- Kronos (far left) with the cosmic pantheon on the cover of Infinity Gauntlet #5. (November 1991). Art by Ron Lim.

Publication information
- Publisher: Marvel Comics
- First appearance: Iron Man #55 (February 1972)
- Created by: Jim Starlin (writer / artist)

In-story information
- Alter ego: Kronos
- Species: Cosmic being
- Team affiliations: Eternals
- Notable aliases: Titan God of Time Father of Fathers Chronos
- Abilities: Superhuman intelligence; Time manipulation; Telepathy;

= Kronos (comics) =

Kronos (/ˈkroʊnɒs/, /ˈkroʊnoʊs/) (also spelled as Chronos) is a character appearing in American comic books published by Marvel Comics. Created by Jim Starlin, the character first appeared in Iron Man #55 (February 1972). Kronos is a cosmic being who is the embodiment of time. He is the brother of Uranos. He is also the grandfather of the supervillain Thanos.

==Publication history==
Kronos debuted in Iron Man #55 (February 1972), created by Jim Starlin. He appeared in the 1968 Captain Marvel series. He appeared in 1987 Silver Surfer series. He appeared briefly in the 1989 Quasar series. He appeared in the limited series 1991 Infinity Gauntlet series. He appeared in the 1992 Warlock and the Infinity Watch series.

== Fictional character biography ==

Kronos was originally one of the immortal Eternals, and led a rebellion against his tyrannical brother Uranos. After a successful coup, Kronos fathered the Eternals Zuras and A'lars (also known as Mentor, the present leader of the Titanian Eternals), before being accidentally atomized during a botched experiment. The character's spirit survives, continuing to exist in astral form with amplified powers and abilities.

Kronos saves the soul of Arthur Douglas, killed by a barrage from the ship of the Titan, Thanos. He subsequently uses Douglas' soul to create Drax the Destroyer, a being intended to kill Thanos, his own grandson.

Thanos comes into possession of the artifact the Cosmic Cube and uses it to imprison Kronos, who is eventually freed when Thanos is defeated by the Kree hero Mar-Vell and the Avengers.

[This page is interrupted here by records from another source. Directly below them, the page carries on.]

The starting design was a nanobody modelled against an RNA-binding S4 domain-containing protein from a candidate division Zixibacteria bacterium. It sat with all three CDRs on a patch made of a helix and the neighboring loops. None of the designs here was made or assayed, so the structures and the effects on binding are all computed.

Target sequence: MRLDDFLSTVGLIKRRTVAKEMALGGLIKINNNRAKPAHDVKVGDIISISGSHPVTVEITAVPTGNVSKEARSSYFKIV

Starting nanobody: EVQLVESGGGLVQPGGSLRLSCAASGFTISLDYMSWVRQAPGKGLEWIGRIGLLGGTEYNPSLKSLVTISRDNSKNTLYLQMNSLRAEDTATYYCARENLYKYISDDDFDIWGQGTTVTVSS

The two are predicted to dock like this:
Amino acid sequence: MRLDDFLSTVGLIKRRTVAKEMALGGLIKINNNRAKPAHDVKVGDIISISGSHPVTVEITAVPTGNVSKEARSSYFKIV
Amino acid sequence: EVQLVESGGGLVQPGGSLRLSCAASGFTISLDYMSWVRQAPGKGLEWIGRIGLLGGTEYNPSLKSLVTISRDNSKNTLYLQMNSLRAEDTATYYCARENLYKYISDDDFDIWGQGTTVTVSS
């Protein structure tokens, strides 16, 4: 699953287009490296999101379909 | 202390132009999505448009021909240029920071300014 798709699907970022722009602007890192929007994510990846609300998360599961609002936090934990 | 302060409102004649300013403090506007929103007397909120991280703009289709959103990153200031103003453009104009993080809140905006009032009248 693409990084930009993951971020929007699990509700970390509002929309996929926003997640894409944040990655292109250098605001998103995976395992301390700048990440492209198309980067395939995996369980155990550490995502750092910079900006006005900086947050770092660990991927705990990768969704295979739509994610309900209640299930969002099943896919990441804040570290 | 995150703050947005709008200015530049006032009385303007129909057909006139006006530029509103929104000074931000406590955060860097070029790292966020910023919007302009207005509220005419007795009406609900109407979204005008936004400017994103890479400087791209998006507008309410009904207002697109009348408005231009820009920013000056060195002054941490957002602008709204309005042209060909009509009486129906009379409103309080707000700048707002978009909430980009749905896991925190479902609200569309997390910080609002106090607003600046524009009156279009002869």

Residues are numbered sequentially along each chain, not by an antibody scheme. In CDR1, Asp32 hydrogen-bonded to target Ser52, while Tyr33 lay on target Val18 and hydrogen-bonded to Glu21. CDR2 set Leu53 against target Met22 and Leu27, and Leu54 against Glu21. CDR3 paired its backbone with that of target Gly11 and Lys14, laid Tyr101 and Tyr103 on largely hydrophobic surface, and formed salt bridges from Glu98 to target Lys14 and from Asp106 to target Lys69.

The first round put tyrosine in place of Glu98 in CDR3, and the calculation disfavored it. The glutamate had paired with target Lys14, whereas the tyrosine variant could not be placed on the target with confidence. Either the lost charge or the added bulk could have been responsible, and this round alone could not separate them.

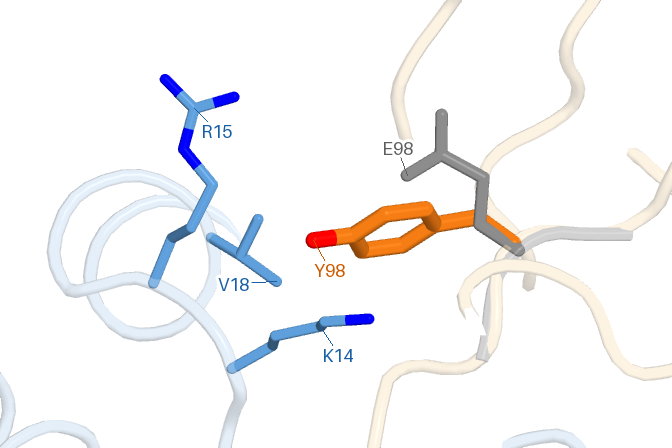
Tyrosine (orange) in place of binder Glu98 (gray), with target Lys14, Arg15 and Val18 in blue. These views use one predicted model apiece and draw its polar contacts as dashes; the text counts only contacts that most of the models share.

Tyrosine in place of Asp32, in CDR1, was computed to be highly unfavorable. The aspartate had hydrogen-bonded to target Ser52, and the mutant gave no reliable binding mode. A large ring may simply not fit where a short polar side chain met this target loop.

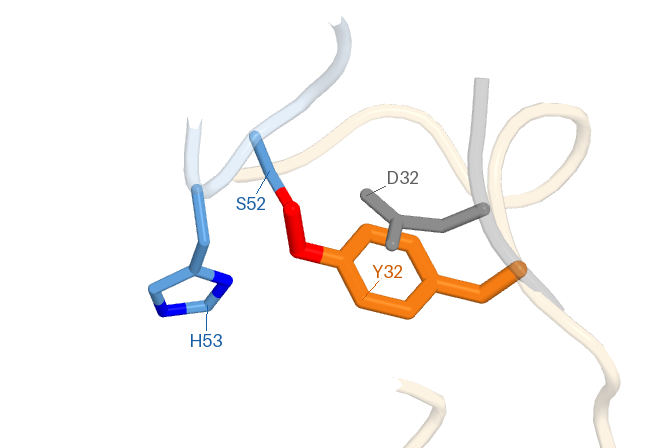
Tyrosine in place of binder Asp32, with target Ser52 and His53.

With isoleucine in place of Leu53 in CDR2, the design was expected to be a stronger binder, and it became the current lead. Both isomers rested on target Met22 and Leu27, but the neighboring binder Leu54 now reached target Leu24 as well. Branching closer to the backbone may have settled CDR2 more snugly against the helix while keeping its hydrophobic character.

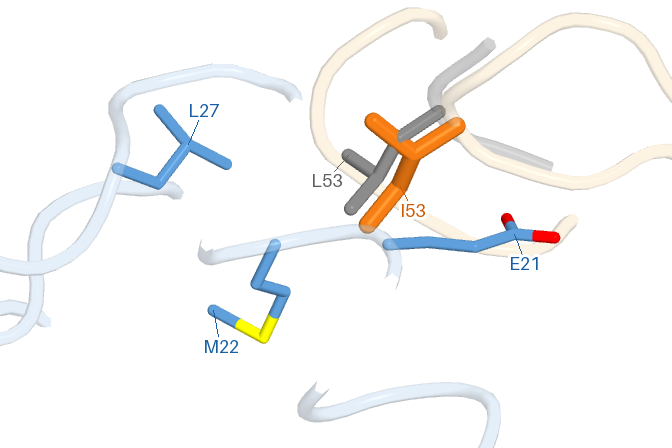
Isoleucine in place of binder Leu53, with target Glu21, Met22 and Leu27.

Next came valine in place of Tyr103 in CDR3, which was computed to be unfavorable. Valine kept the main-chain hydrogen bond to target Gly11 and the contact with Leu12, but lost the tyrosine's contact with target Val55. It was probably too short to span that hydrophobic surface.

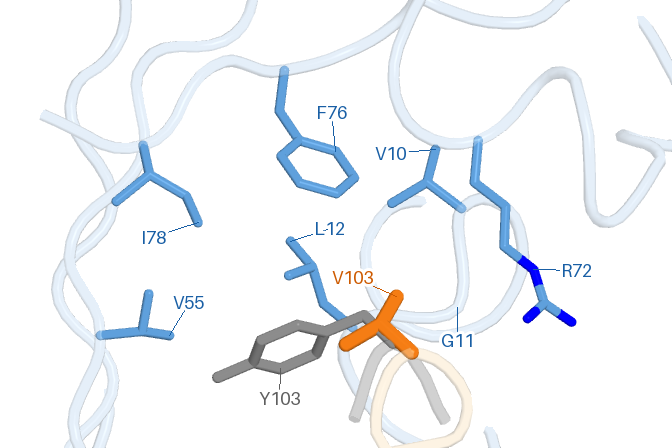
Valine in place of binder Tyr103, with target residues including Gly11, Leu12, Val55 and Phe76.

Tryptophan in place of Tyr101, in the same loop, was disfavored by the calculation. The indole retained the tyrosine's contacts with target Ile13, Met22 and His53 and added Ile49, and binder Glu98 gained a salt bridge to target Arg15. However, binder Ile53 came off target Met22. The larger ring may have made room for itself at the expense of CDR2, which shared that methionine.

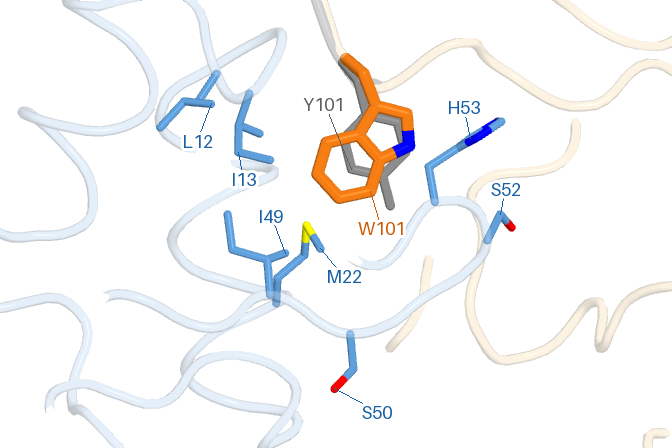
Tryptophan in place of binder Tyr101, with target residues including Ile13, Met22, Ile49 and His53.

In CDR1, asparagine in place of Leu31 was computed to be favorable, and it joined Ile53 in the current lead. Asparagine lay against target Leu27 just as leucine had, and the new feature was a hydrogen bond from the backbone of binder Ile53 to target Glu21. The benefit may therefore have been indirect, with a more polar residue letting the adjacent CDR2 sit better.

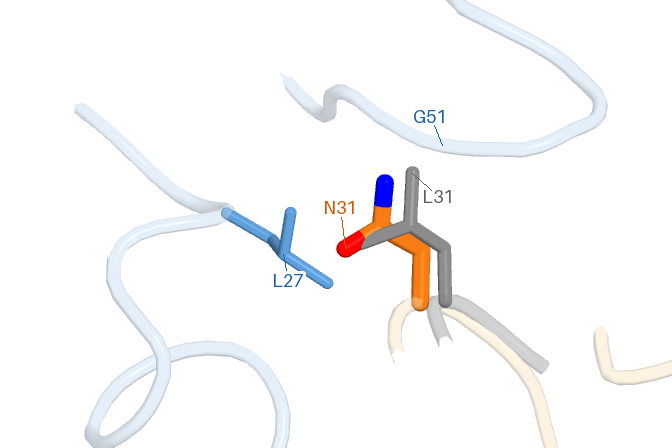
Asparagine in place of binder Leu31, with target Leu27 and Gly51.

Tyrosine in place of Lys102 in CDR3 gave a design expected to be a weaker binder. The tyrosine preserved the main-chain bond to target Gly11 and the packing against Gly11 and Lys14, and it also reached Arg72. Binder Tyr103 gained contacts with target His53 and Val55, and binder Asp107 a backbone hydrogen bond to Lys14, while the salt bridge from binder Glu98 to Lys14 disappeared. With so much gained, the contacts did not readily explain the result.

Kronos realizes that the entity Death has restored Thanos to life, and, in response, the character restores an at-the-time deceased Drax to life, to hunt Thanos once again (with an increase in physical power at the cost of his mental acuity).

He encounters the disembodied spirit of villain Maelstrom, and glimpses Infinity when the entity manifests.

Alongside the combined cosmic pantheon of the Marvel universe, he attempts to stop Thanos, who at the time wields the Infinity Gems.

Kronos listens to the entreaties of the heroine Moondragon, and restores Drax – her father when Arthur Douglas – to his original, thinking state.

==Powers and abilities==
Kronos lost his physical form due to an explosion caused by an experiment gone wrong. He became a time entity with the ability to achieve virtually any effect by willing it. He possesses the power of telepathy. Kronos has a form of cosmic awareness that grants him to have a metaphysical insight in space and time. He can control the souls of those who died. He occasionally manifests as a huge translucent humanoid so certain beings can perceive him.

==Reception==
- In 2021, CBR.com ranked Kronos 1st in their "15 Most Powerful Eternals" list.
- In 2021, Screen Rant ranked Kronos 1st in their "10 Most Powerful Members Of The Eternals" list.